The activity patterns in synapses induce local short-term memory as a result of local biochemical changes in the spine synapses involved. These include the generation of second messengers and the trafficking of receptors within spine synapses. However, stronger or repetitive activity patterns lead to changes of longer duration, because changes in gene expression can induce more permanent changes in the strength of these synapses, by producing proteins that stabilise the synaptic contacts.
It is likely that a network of cortical neurones is involved in the creation of a memory, including many connections to the primary visual, auditory and somatosensory cortices, as well as many areas of association cortex. The facilitation of a particular group of neural circuits by repetitive activity may become more permanent as a result of gene expression of proteins that have long term effects on the strength of synapses in these circuits.
So networks encompassing many areas of cortex may be facilitated by these changes in gene expression, and provide a more permanent memory trace.
Forgetting occurs in long-term memory when previously strengthened synaptic connections become inactive, or when interference updates an older memory trace. Long-Term Depression is a known mechanism and could also play a part in forgetting.
What is Long-Term Potentiation (LTP) ?
Image source: Purves: Neuroscience ncbi.nih.gov
Long Term Potentiation. The images show the sizes of the EPSPs in a cell in the hippocampal cortex. Two pathways are being stimulated, but Pathway 1 is stimulated repeatedly for a short period around time zero.
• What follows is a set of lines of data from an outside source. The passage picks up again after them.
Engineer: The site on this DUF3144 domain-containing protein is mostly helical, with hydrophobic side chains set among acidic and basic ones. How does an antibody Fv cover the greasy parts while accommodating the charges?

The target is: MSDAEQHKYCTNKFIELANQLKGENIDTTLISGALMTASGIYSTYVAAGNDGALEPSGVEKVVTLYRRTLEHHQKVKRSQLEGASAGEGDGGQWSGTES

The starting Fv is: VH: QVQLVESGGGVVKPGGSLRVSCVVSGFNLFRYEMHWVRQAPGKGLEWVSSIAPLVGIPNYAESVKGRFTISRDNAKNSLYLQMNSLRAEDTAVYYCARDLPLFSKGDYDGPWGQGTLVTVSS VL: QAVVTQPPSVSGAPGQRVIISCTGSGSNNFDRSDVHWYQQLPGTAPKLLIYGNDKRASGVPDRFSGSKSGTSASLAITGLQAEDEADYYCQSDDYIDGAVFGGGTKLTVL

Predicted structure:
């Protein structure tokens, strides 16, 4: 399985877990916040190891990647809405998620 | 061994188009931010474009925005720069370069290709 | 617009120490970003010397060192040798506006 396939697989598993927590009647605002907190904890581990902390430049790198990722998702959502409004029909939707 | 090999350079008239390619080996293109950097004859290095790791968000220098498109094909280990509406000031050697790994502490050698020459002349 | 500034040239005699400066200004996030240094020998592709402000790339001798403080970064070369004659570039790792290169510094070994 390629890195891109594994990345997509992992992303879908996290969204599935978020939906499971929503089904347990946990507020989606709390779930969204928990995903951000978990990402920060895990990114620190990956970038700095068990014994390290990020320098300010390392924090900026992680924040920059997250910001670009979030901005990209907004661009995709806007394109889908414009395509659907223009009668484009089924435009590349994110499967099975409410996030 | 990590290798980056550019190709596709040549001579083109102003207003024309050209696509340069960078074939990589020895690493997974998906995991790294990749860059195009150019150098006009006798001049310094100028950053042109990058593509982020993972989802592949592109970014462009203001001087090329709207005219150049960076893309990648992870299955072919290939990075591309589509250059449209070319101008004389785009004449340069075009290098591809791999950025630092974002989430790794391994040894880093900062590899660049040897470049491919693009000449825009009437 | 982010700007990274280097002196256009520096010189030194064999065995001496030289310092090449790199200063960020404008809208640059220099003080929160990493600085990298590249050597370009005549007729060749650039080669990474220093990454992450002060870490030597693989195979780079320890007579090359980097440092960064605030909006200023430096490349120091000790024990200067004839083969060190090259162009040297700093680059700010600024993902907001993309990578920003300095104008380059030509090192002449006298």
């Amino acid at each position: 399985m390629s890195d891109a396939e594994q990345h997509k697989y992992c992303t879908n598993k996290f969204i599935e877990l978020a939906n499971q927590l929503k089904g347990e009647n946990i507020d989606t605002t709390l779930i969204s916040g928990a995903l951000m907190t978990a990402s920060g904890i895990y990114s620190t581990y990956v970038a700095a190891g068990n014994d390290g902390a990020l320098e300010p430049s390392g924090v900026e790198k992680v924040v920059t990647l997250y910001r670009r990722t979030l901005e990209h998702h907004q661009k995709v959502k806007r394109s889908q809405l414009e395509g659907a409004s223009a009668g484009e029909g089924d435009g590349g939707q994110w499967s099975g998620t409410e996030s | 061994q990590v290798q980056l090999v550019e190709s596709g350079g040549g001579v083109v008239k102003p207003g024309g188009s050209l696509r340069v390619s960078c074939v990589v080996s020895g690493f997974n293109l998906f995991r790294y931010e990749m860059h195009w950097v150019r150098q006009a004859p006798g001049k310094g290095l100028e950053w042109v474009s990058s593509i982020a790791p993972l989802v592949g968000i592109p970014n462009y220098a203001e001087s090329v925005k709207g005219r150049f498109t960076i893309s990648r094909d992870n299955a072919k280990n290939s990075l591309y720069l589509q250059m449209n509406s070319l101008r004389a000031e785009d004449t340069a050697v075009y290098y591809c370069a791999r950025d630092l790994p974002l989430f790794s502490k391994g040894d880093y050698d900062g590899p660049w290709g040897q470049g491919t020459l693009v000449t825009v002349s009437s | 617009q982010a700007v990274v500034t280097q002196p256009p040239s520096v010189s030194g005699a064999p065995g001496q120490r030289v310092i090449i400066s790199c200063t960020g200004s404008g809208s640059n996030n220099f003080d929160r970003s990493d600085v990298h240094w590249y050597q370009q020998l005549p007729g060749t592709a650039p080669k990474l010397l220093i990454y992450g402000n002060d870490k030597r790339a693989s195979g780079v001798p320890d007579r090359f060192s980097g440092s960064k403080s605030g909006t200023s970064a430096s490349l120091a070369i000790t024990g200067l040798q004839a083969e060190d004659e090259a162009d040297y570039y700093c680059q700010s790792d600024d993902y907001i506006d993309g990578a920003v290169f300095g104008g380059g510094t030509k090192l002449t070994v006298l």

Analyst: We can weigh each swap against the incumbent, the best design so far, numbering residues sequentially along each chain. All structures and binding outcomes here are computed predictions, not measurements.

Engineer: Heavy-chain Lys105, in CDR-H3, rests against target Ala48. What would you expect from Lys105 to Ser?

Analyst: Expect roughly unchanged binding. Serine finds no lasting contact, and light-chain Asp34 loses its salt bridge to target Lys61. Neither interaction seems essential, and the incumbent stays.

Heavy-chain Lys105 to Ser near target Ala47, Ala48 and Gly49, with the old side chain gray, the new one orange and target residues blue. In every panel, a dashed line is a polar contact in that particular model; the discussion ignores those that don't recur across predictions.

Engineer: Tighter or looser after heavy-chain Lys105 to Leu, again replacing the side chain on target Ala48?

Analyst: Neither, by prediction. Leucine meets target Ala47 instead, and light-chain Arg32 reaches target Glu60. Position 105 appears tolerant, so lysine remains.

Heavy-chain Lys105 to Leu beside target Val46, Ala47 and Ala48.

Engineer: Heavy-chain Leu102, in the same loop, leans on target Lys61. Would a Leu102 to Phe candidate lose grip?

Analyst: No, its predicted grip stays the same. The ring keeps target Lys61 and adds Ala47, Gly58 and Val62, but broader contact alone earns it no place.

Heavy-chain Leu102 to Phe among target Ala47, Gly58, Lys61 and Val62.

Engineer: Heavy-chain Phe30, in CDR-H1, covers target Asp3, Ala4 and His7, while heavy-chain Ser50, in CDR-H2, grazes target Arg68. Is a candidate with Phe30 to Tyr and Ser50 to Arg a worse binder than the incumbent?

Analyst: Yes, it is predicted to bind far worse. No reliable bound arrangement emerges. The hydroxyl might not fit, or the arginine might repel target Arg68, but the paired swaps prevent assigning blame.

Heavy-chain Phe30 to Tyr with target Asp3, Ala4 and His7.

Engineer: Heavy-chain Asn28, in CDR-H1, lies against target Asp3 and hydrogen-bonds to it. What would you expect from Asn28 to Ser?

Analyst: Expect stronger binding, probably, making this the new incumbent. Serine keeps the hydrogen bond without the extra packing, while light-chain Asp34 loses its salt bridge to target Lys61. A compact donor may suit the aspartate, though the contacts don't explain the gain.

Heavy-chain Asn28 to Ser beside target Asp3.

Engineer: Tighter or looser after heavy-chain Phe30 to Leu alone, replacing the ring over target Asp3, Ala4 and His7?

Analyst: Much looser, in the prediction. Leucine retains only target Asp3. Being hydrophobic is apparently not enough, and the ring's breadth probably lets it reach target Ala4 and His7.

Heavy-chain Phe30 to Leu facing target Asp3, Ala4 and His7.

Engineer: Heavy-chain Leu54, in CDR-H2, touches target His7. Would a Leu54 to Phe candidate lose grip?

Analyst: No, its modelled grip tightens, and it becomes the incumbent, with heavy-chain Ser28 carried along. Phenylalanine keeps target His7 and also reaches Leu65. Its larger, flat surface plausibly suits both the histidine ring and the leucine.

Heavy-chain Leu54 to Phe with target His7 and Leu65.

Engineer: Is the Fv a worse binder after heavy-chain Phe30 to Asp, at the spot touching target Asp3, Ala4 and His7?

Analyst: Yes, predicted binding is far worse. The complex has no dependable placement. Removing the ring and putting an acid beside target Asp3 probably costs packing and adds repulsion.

It can be seen that the size of the EPSP increases about threefold and gradually declines over the following hour. However, pathways 2 that is not tetanised, shows no changes in the size of its EPSPs
Long Term Potentiation (LTP)
Repetition aids learning. Repeated inputs to a synapse can stengthen the function of a synapse, and the effects of repeated inputs are prolonged. This is known as Long Term Potentiation (LTP) and is seen by many as the neuronal basis of learning.
LTP is an increase in the response of a synapse following repeated stimulation, an effect that can last for hours or days or longer.
The diagram opposite shows the increase in the size of the EPSP in a pathway that has been repetitively stimulated; not that the changes considerably outlast the period of high frequency stimulation.
LTP has been studied at glutamatergic synapses in the hippocampus, and the phenomenon depends on activation of the NMDA receptor. Blocking the NMDA receptor interferes with LTP and learning and memory.
Synaptic strength can be increased in the short term by local changes within the spine synapses, such as trafficking of glutamate receptors from internal stores into the post-synaptic membrane.
Long-term memory involves consolidation of the re-inforced synaptic strength by the production of proteins that maintain each synapse throughout the network. Long-term lack of use can produce interference and forgetting.